Parties hit back at Rubin comments on Kyprianou row

By Athena Karsera

DIKO and Akel yesterday lashed out at new American criticisms of their stance on Yugoslavia, this time made by US State Department spokesman James Rubin.

Responding to a question on the row between House President and Diko leader Spyros Kyprianou and US ambassador Kenneth Brill, Rubin told his daily briefing in Washington on Wednesday that “We fully support Ambassador Brill’s very active efforts to carry out US policy on Kosovo. He has worked very hard and creatively to counter the misinformation that has appeared in much of the Greek Cypriot press about (Yugoslav President Slobodan Milosevic’s) criminal activities and the brutalities committed against Kosovar Albanians.”

It took less than 24 hours for Kyprianou to hit back, telling reporters that the US and Great Britain always saw those who did not agree with them as the enemy.

But Kyprianou also said that Rubin had confused the issue of the dispute, focusing on Cypriot feelings over Yugoslavia, when the crux of the dispute lay in Brill’s refusal to meet him in his capacity as acting President.

“He could have at least telephoned, but he did not even call,” Kyprianou complained.

Rubin said on Wednesday that the ambassador had assured President Clerides that he had not meant to offend Kyprianou, either personally or in his capacity as acting President.

With President Clerides away in China, Kyprianou had sought a meeting with Brill to complain that letters sent by the embassy to Diko and Akel constituted interference in the island’s domestic affairs.
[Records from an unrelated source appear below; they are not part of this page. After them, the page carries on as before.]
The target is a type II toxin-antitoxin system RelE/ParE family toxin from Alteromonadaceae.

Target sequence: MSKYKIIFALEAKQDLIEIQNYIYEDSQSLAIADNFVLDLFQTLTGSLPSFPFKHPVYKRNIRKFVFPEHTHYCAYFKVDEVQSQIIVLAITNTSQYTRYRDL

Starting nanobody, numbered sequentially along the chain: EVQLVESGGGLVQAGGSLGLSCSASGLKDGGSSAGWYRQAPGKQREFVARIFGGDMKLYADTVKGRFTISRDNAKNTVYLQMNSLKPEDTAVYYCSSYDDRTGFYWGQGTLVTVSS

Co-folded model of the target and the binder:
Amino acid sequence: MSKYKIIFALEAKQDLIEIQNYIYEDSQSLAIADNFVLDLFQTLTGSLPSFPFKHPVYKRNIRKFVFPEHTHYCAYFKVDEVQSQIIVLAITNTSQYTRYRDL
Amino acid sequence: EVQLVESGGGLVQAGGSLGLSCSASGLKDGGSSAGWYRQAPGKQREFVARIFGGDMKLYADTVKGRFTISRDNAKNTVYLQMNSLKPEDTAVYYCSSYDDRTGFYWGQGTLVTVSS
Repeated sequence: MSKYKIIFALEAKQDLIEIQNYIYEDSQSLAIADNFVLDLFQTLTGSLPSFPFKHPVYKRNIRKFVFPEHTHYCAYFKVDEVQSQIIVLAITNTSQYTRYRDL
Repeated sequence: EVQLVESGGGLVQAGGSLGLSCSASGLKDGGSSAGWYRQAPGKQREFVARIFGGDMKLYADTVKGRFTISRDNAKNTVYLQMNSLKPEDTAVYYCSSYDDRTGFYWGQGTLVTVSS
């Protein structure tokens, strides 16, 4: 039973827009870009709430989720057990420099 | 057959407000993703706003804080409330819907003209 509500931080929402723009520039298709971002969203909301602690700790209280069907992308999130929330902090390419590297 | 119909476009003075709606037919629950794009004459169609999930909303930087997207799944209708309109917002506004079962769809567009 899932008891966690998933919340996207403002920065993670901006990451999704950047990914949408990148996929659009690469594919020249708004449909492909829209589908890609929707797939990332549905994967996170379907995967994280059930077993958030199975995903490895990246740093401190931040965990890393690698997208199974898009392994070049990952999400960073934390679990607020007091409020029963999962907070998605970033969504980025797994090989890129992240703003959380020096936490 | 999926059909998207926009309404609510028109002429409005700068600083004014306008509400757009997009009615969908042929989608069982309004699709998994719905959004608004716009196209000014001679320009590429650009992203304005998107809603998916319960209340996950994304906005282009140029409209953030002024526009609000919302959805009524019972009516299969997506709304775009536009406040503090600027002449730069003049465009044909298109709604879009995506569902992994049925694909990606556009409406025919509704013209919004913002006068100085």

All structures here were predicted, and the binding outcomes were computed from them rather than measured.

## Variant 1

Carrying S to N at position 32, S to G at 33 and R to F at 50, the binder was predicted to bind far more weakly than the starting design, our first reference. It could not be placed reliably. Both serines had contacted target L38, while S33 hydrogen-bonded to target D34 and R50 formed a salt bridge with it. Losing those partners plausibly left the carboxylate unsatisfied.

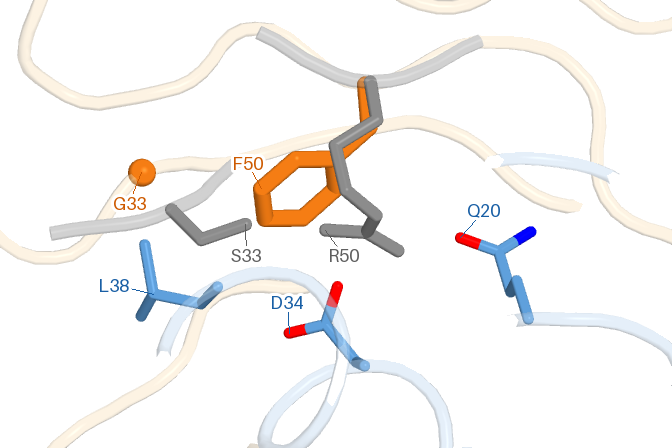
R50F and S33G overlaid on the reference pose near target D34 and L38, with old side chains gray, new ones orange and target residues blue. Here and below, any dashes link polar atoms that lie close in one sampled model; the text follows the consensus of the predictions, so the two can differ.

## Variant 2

Rubin said on Wednesday the letters had dealt exclusively with the situation in Kosovo “and the inaccurate and irresponsible statements made by party officials during and after a June 7 anti-Nato rally in Nicosia.”

“It is the job of an American ambassador to explain and articulate and represent the views of the United States,” Rubin added. “It would be appropriate for our ambassadors to try to counter some of the propaganda coming out of Belgrade and other places.”

He said it would be interesting to see what those who had believed this propaganda would say “now that they’re uncovering mass grave sites regularly and frequently in Kosovo. Maybe some of those people who said it wasn’t true should respond now.”

Kyprianou yesterday defended himself on that count too, saying Rubin had been mistaken in implying Diko and Akel denied that Milosevic was a war criminal.

“As I wrote in my letter to the ambassador, this was not my concern, my point was that even if there were war crimes — and we are not the right ones to judge or uncover this — it is the job of the appointed organs of the international bodies involved. But even if we suppose that they (crimes) did happen, our concern was that Nato took advantage of this, and as a result the US completely destroyed Yugoslavia.”

Kyprianou said Rubin had implied that Cyprus was on Milosevic’s side: “We are on the side of the Serbian people, whom we have always supported, but we are not against the ethnic Albanians. We never said that their human rights should be violated.”

Meanwhile, a statement issued by Akel yesterday called Rubin’s statements “wholly unacceptable”.

The party said his comments had “once again expressed the arrogance of the rulers of the planet,” and that no one had to right to censor parties from expressing their opinions freely.

“Beyond interfering in Cyprus’ domestic politics, (Rubin’s comments) are an unprovoked attack on the Cypriot mass media for having had the courage to resist the one-sided propaganda and misleading information that Nato and Washington projected worldwide during their attacks against Yugoslavia.”